> [Task to carry out]
Only lines with the string "MSKTILVLTGSPRQGGNSDLMAEAFIQGAQSQGHRILRFDAGRKKVTGCVACKTCFSTGHPCSYQDDFEEFASCLRQADTLAIFTPLYWFSFPAQVKAAIDRMYSFFCSGTKLPVKESFMVICCELPDPSACDGAVTTYHKIADIMKWEDRGHIVVPGVGEPGDVLRTPAVDGMRRIGEAI" are wanted. Pull them out of the data.

> [Source records]
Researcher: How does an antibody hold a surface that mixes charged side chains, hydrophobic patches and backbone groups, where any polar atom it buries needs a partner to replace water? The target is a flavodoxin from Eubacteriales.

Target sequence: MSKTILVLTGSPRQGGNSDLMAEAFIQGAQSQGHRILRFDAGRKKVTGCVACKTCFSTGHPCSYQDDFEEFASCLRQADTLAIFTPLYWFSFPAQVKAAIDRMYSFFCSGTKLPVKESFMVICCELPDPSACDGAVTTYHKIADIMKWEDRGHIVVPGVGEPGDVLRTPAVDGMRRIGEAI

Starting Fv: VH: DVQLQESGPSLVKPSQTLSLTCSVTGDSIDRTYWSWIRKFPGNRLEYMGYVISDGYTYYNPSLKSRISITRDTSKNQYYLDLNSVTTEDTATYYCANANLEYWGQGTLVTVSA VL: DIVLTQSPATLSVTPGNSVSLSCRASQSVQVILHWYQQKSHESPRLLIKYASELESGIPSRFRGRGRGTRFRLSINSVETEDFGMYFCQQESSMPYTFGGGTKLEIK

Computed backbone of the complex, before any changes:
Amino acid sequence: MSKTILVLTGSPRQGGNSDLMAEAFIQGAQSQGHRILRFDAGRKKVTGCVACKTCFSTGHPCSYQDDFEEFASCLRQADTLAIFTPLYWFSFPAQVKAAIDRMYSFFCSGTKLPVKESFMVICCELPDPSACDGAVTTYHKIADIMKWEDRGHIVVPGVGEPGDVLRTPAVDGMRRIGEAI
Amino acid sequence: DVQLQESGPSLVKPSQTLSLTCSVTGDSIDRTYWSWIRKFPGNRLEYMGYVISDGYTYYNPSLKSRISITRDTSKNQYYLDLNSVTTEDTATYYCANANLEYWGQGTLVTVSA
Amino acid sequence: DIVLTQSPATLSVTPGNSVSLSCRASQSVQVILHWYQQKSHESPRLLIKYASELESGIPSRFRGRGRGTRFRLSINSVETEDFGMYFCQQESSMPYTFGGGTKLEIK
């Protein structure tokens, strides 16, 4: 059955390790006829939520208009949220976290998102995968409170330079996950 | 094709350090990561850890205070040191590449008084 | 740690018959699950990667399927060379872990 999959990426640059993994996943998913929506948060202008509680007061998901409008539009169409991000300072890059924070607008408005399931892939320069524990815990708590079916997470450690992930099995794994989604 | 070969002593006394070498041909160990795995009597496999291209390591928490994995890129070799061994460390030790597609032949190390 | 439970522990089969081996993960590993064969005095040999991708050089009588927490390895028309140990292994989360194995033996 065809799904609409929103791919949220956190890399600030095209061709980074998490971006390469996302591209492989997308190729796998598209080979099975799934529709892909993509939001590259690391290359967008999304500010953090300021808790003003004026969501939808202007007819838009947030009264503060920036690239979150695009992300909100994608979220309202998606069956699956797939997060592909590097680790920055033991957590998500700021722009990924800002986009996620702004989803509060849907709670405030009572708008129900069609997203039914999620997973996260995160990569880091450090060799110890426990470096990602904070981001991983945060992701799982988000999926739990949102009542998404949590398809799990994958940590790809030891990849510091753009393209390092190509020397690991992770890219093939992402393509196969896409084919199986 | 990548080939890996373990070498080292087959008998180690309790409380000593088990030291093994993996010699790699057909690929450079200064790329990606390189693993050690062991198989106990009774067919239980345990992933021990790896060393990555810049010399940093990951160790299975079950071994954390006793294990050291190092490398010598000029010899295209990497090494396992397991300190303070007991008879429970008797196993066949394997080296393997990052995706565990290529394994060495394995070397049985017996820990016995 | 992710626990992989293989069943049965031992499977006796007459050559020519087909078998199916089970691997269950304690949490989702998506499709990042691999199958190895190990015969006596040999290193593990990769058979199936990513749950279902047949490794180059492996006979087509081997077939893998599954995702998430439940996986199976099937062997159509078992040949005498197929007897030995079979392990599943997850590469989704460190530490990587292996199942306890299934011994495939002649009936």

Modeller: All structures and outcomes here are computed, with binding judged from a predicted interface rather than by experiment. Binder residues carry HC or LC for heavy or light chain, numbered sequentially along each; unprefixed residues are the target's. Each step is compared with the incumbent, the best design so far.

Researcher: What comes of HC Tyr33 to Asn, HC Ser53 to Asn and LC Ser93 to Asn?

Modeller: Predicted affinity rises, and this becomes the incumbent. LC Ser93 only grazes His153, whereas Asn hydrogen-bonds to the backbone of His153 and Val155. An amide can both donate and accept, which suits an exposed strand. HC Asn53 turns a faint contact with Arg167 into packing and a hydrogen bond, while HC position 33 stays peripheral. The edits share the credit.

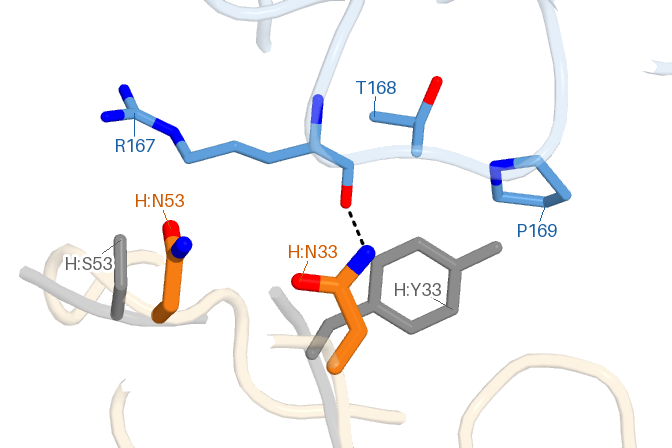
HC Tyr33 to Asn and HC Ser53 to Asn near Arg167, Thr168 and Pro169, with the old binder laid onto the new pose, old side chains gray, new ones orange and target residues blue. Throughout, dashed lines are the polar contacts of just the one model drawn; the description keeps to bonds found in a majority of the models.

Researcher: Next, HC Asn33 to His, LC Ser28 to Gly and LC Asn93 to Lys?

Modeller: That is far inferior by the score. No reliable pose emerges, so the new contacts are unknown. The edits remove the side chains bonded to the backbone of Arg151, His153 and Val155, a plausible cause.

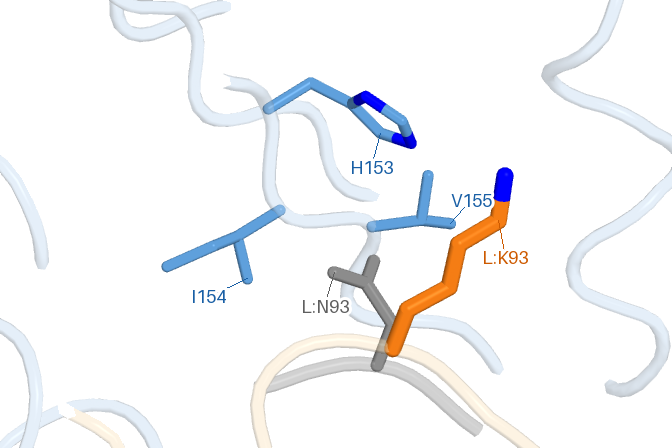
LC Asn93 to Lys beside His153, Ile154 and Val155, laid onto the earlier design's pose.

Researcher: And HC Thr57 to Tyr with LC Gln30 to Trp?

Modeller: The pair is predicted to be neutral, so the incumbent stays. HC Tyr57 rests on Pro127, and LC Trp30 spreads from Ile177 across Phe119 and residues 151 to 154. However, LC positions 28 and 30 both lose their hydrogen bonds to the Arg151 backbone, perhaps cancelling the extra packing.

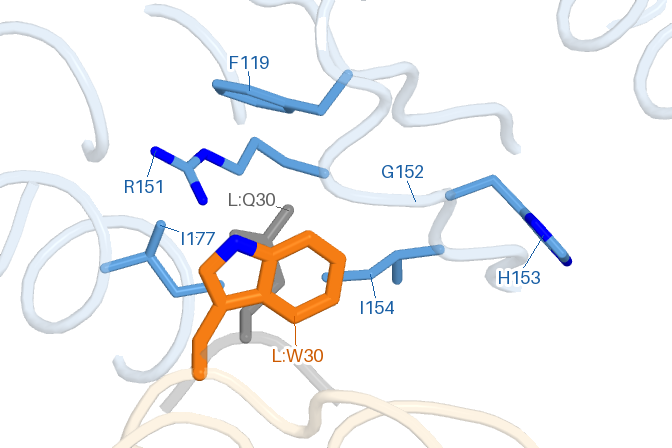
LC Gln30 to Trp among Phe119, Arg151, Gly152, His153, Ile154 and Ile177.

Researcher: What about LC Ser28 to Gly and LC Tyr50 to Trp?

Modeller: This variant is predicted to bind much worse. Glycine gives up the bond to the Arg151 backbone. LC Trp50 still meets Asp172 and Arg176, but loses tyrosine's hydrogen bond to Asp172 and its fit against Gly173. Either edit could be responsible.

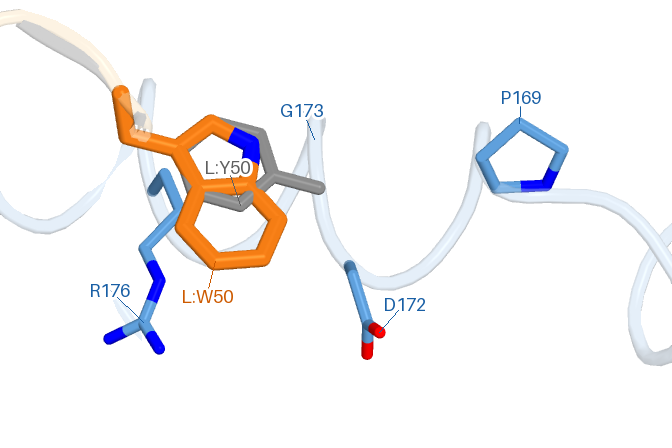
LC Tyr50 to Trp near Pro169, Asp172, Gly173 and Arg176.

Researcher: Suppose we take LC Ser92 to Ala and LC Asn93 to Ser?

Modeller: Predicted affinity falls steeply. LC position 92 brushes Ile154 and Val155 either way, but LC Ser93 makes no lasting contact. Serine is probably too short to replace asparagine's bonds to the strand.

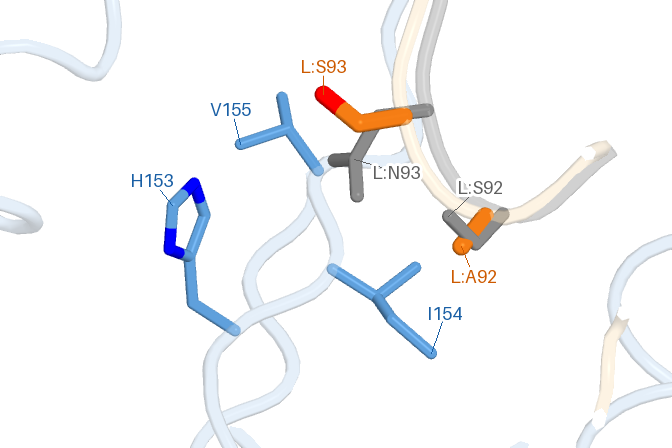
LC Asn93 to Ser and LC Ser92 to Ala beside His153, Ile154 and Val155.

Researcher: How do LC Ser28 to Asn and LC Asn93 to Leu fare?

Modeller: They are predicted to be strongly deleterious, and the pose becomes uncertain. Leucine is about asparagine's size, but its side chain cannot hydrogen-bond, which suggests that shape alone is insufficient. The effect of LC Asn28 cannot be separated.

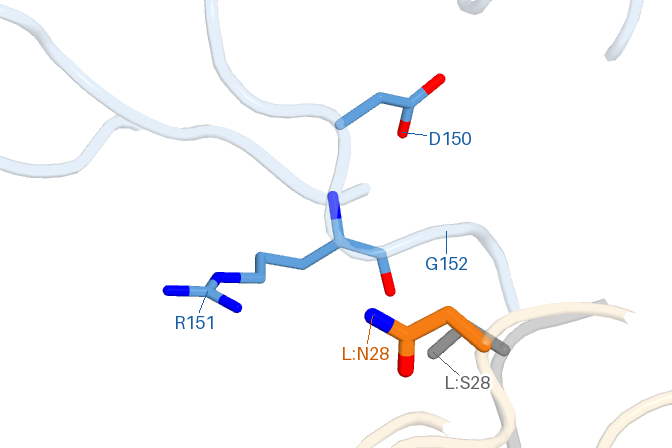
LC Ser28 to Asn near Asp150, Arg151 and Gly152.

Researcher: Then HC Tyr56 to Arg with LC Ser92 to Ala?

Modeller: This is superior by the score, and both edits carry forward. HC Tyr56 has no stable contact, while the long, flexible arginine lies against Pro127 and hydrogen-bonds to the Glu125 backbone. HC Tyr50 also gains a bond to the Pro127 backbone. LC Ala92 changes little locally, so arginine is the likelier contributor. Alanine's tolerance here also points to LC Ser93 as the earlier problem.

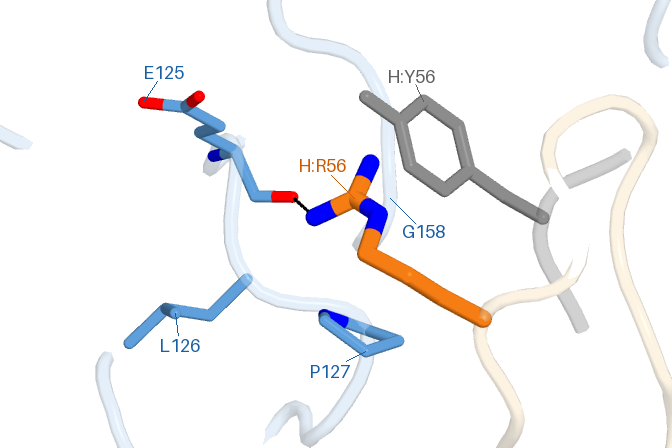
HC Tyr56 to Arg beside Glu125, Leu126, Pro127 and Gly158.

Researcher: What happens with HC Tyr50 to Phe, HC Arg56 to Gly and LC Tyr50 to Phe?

> [Problem solution]
Target sequence: MSKTILVLTGSPRQGGNSDLMAEAFIQGAQSQGHRILRFDAGRKKVTGCVACKTCFSTGHPCSYQDDFEEFASCLRQADTLAIFTPLYWFSFPAQVKAAIDRMYSFFCSGTKLPVKESFMVICCELPDPSACDGAVTTYHKIADIMKWEDRGHIVVPGVGEPGDVLRTPAVDGMRRIGEAI
Amino acid sequence: MSKTILVLTGSPRQGGNSDLMAEAFIQGAQSQGHRILRFDAGRKKVTGCVACKTCFSTGHPCSYQDDFEEFASCLRQADTLAIFTPLYWFSFPAQVKAAIDRMYSFFCSGTKLPVKESFMVICCELPDPSACDGAVTTYHKIADIMKWEDRGHIVVPGVGEPGDVLRTPAVDGMRRIGEAI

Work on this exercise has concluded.